Sicché, più che lo scialbo titolare del Mef, quanto colpisce dal punto di vista antropologico è il profilo da “ultima raffica” del confindustriale; riprova di un tangibile passaggio di testimone nel personale guida dell’organizzazione datoriale.

Dal Dopoguerra fino agli anni Ottanta tale vertice fu appannaggio di esponenti dell’aristocrazia industriale e finanziaria. Da Angelo Costa a Furio Cicogna, da Giovanni Agnelli a Vittorio Merloni passando per Guido Carli. Gente spesso sul blasé, che si considerava destinata per diritto di nascita a regnare sulla moltitudine plebea del popolo italiano. Congenita arroganza, di cui sopravvivono tracce nelle pretese dei discendenti della genia, sopravvissuti al tempo e alla stessa impudente volagerie degli antenati. Che comunque andavano in giro per il mondo e vi frequentavano selettivamente i pari grado.

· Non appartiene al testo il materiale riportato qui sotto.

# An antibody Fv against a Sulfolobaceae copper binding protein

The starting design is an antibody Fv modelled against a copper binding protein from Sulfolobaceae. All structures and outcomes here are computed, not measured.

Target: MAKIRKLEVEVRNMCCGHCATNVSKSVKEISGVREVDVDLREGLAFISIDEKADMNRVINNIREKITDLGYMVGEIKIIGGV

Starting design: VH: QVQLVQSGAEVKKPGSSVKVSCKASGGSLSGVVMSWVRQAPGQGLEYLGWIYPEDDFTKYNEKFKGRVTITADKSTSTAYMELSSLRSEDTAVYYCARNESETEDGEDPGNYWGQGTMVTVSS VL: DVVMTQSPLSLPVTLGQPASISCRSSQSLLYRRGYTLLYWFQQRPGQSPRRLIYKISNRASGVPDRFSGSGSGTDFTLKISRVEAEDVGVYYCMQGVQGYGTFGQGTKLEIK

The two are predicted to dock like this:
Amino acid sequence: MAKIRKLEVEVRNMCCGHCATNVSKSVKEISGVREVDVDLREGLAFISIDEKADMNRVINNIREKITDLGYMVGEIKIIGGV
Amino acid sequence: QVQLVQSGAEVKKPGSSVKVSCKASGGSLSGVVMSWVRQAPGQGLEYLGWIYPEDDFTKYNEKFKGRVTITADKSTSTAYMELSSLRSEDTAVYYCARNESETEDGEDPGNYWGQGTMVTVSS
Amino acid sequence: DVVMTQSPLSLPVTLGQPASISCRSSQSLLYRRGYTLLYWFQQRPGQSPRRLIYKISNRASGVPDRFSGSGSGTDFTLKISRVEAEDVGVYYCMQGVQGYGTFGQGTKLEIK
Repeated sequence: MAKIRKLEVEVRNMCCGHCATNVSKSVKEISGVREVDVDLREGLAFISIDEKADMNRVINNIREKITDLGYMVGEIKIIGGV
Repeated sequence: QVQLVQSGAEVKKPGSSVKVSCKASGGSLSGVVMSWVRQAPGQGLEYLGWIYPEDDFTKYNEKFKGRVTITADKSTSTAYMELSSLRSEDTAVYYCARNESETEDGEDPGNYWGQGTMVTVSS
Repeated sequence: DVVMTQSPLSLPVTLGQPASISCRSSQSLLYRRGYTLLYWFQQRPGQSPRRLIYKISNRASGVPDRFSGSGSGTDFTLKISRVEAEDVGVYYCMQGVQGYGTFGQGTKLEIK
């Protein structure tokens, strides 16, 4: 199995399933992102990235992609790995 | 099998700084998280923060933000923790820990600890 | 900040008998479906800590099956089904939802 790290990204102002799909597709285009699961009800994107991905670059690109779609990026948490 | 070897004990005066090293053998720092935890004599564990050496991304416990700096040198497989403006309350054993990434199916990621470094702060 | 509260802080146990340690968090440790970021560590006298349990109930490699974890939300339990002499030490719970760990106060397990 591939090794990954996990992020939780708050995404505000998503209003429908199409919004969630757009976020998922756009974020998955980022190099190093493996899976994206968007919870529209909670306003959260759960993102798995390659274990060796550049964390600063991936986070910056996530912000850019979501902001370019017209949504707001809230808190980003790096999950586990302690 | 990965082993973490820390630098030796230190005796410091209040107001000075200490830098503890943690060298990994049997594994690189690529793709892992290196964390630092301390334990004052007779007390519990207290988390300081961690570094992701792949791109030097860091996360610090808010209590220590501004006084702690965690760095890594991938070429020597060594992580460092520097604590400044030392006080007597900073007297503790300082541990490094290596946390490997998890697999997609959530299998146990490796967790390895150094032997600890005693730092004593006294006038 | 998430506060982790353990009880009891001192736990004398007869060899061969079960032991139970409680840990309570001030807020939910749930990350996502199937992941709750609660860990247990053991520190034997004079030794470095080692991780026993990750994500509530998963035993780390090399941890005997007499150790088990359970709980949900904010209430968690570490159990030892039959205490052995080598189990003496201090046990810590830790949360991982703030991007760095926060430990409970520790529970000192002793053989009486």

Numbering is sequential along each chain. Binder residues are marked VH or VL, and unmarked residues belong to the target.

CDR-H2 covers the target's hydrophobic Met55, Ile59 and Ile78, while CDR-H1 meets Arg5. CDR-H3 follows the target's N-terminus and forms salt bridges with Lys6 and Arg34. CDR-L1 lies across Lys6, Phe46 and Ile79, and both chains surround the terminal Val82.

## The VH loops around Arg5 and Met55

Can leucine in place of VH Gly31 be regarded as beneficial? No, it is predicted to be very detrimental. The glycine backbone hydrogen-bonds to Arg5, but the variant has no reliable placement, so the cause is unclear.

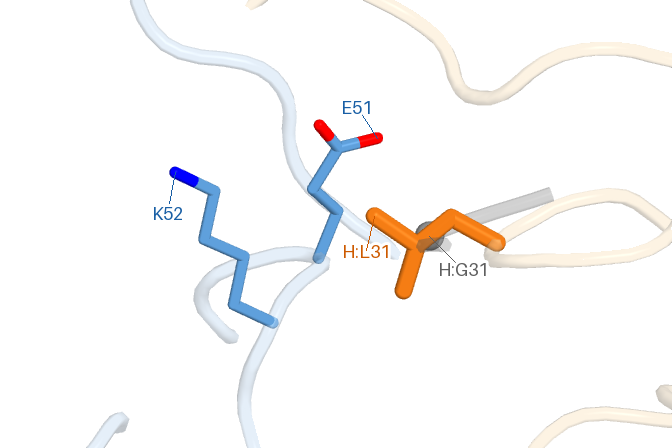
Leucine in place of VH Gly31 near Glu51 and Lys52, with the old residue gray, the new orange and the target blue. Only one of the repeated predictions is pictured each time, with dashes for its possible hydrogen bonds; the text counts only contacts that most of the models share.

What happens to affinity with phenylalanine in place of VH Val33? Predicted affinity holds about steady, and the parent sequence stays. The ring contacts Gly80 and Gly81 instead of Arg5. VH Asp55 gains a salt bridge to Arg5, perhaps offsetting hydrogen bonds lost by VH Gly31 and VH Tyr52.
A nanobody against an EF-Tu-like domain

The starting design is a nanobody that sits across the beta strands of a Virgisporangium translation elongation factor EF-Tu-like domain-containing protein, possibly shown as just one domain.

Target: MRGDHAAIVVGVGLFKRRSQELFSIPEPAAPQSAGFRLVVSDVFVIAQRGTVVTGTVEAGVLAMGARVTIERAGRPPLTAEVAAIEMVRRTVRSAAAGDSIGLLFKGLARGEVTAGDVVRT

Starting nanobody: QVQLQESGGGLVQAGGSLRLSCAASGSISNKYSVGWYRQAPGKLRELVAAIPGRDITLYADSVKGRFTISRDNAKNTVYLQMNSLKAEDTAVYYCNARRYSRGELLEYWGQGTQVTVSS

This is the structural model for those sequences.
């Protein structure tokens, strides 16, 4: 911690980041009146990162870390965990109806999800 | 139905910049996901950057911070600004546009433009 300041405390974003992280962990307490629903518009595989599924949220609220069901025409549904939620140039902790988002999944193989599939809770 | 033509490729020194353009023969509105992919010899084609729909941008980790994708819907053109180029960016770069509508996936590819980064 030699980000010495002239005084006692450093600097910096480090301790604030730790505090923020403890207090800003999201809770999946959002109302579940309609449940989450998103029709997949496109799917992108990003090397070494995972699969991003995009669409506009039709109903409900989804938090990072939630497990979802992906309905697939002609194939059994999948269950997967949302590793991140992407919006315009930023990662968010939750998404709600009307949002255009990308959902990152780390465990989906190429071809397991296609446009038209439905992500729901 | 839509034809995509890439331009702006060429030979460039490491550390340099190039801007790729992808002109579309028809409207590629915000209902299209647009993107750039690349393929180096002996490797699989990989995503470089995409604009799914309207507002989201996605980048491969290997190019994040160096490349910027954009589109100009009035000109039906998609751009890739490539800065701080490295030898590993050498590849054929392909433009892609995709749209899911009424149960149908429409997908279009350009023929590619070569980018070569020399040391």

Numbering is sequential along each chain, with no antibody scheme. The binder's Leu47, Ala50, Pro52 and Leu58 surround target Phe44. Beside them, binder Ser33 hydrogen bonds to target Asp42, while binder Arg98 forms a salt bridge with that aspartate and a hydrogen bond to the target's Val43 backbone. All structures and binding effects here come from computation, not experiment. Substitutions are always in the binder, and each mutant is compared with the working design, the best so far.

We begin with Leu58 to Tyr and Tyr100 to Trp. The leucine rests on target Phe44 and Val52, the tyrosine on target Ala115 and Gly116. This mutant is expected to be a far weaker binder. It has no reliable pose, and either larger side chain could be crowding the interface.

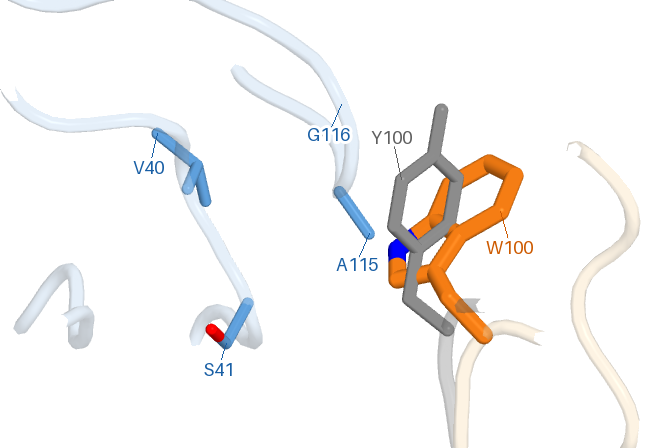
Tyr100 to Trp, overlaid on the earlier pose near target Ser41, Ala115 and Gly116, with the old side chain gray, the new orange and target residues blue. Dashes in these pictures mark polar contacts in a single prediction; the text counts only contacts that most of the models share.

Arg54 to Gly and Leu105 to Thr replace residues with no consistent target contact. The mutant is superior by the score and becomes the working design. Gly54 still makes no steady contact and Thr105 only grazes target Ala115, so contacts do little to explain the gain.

Usciti dalla scena lorsignori, venne il turno dei “professionisti dell’associazionismo”, inaugurato nel 1992 dal tipografo romano Luigi Abete. Personaggi in carriera – da Emma Marcegaglia a Montezemolo, all’ultimo Vincenzo Boccia – cresciuti nei corridoi del palazzone nero di viale dell’Astronomia all’Eur e ormai immersi nel politicismo collusivo del tempo. Tanto da coltivare frequentazioni (e non solo) con la fauna di partito prevalentemente romana. Conclusi i loro trade-off, anche i carrieristi di Confindustria hanno sgombrato la scena.

Ora assistiamo con Bonomi all’infuriare di un tardivo vento del nord, che reca con sé gli umori risentiti di un pezzo di mondo dell’impresa sinora tenuto ai margini: i padroncini. Ed è quasi scontato che il nuovo capo venga dalla Padania profonda e dalle sue Confindustrie locali, incubatrici di un sentire consolidatosi ormai da tempo. Innanzitutto i nuovi rampanti frequentano sempre e solo se stessi. Situazione che produce gravi distorsioni nelle loro capacità visive. Da qui la sensazione di solitudine in un paese sostanzialmente ostile (appunto, “antindustriale”), lenita con le conferme tratte dalle frequentazioni circoscritte ai loro colleghi; il senso di straordinarietà in quanto portatori di una cultura pragmatica che li eleva dalla chiacchiericcio inconcludente italiota e relativa retorica (“rimbocchiamoci le maniche” ti dicono in Assolombarda, “alura föm” tra Bergamo e Brescia). Effetto compulsivo derivante è una sorta di “sindrome dell’indaffarato”, che smaschera il loro vero retroterra culturale: non imprenditoriale bensì artigianale. La bottega in cui il maestro artigiano non fa fare ma esegue in prima persona.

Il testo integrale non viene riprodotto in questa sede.